Before getting into the review, I wanna say from the getgo that I thought this week's episode further demonstrates a theory I've had for the past few years: that the Doctor is an unconscious agent of God. Last year's "The Doctor's Wife" might have supported that notion, but I mean, c'mon: how is it that the TARDIS is always landing in a time and place that the Doctor is needed? How else... unless there is a Higher Power guiding the Doctor, whether he is aware of it or not?


In spite of the beautiful special effects work (along with the reunion of Harry Potter alums Mark Williams and David Bradley, each of whom turned in fine work) I found last week's "Dinosaurs on a Spaceship" to be somewhat lacking. Maybe that's because it came on the heels of this season's Doctor Who premiere "Asylum of the Daleks", which was a hard episode for any chapter to follow.

But I was thoroughly pleased with this week's episode, "A Town Called Mercy"...

It's 1870, somewhere in the American west. In the years following the Civil War, the town of Mercy welcomes any and all who are looking for a second chance from their past. Including those who may not be from Earth at all. But the quality of Mercy is threatened: a cyborg gunslinger stalks the outskirts of town. Anyone passing (or who gets exiled) beyond the wooden plank-defined border finds himself prey for a high-tech kill.

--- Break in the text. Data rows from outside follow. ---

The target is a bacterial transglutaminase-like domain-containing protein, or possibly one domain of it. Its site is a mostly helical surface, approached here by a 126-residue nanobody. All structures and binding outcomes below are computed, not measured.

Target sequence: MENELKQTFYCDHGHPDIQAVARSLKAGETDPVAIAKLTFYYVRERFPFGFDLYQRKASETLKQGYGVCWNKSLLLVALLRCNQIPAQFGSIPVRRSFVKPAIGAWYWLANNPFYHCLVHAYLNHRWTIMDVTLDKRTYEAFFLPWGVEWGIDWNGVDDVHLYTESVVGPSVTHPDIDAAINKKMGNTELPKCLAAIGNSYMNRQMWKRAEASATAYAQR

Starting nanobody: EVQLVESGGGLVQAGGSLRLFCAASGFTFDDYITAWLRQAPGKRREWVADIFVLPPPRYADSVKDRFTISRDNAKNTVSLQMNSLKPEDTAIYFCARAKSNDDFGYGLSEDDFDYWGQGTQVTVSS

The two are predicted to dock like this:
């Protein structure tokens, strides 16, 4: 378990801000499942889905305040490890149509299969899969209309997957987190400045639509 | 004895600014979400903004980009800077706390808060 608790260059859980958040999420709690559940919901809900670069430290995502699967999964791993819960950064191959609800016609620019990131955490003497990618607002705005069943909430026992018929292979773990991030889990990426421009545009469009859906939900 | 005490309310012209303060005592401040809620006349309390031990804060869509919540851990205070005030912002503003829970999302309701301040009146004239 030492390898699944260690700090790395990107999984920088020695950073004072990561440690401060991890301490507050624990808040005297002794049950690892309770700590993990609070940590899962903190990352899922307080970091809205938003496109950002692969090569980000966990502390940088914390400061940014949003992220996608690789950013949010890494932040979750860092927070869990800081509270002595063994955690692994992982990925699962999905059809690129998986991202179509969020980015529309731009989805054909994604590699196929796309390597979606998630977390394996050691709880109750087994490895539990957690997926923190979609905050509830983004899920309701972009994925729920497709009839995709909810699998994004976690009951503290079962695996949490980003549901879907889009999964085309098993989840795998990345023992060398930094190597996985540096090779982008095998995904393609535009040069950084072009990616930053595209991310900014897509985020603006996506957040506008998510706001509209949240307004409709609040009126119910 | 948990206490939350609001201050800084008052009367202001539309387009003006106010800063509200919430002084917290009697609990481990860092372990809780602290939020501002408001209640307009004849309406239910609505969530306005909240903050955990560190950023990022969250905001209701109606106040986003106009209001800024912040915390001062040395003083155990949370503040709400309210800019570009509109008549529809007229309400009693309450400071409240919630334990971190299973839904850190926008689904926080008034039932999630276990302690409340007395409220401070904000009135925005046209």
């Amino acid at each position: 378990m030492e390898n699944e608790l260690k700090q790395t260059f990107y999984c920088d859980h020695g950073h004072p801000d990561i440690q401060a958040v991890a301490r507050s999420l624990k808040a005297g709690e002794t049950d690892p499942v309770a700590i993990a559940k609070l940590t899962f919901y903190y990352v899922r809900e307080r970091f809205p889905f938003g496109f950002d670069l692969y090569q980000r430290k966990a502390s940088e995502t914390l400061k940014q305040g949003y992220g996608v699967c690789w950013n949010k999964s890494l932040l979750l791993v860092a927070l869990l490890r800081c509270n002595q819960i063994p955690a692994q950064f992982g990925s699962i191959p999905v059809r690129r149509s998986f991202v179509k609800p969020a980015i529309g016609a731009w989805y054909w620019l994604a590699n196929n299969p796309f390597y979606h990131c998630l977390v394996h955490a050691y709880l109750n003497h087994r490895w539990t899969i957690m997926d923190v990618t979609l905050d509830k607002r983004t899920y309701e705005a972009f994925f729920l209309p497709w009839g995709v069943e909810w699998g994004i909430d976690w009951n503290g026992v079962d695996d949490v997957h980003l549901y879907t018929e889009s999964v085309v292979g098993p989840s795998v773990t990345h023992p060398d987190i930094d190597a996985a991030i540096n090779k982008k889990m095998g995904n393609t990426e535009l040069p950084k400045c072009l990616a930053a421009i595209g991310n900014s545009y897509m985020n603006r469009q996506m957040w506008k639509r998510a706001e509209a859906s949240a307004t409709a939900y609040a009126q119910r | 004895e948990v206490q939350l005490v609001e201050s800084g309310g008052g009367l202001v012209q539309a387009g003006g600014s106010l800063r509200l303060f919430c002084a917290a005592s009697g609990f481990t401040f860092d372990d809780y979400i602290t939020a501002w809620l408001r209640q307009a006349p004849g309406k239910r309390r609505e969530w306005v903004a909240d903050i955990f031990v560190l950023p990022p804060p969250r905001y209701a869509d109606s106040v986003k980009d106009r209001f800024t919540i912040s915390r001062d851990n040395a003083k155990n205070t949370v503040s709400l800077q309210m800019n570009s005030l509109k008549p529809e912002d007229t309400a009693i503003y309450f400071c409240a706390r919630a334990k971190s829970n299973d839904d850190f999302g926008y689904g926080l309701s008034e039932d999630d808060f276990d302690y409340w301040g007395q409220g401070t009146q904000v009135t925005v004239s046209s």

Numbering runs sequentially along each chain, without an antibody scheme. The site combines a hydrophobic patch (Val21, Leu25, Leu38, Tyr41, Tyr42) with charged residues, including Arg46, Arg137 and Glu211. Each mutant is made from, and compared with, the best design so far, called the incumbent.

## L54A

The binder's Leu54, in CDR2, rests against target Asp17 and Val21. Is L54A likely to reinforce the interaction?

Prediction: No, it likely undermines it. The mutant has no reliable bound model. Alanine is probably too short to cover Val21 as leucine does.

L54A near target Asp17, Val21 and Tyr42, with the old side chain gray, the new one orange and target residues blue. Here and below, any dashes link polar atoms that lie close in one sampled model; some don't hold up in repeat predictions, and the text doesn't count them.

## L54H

Of course, the Doctor (with Amy and Rory in tow) finds himself in the midst of it all.

I've always thought that the best Doctor Who stories were those which examined and tested the Doctor's morality and ethics. "A Town Called Mercy" is one of those stories. Some might even be reminded of "Genesis of the Daleks", which had Tom Baker's Doctor weighing whether he had the right to commit genocide on the Dalek race before it had a chance to become a threat.

"A Town Called Mercy" is a far smaller, more intimate setting, but just as powerful nonetheless. The strength of Matt Smith's performance as the Doctor has consistently been when he's compelled toward the last Time Lord's darker, more guilt-ridden nature, and we see that in spades here. Indeed, the scenes of the Doctor wielding an honest-to-goodness pistol are sincerely striking. Disturbing, even.

Look for Farscape's Ben Browder as Isaac, the sheriff of Mercy. And Murray Gold composes a score that truly recollects the westerns of decades gone by. All in all, a very satisfying episode.

"A Town Called Mercy" gets 3 and 1/2 Sonic Screwdrivers. And dang nearly 4.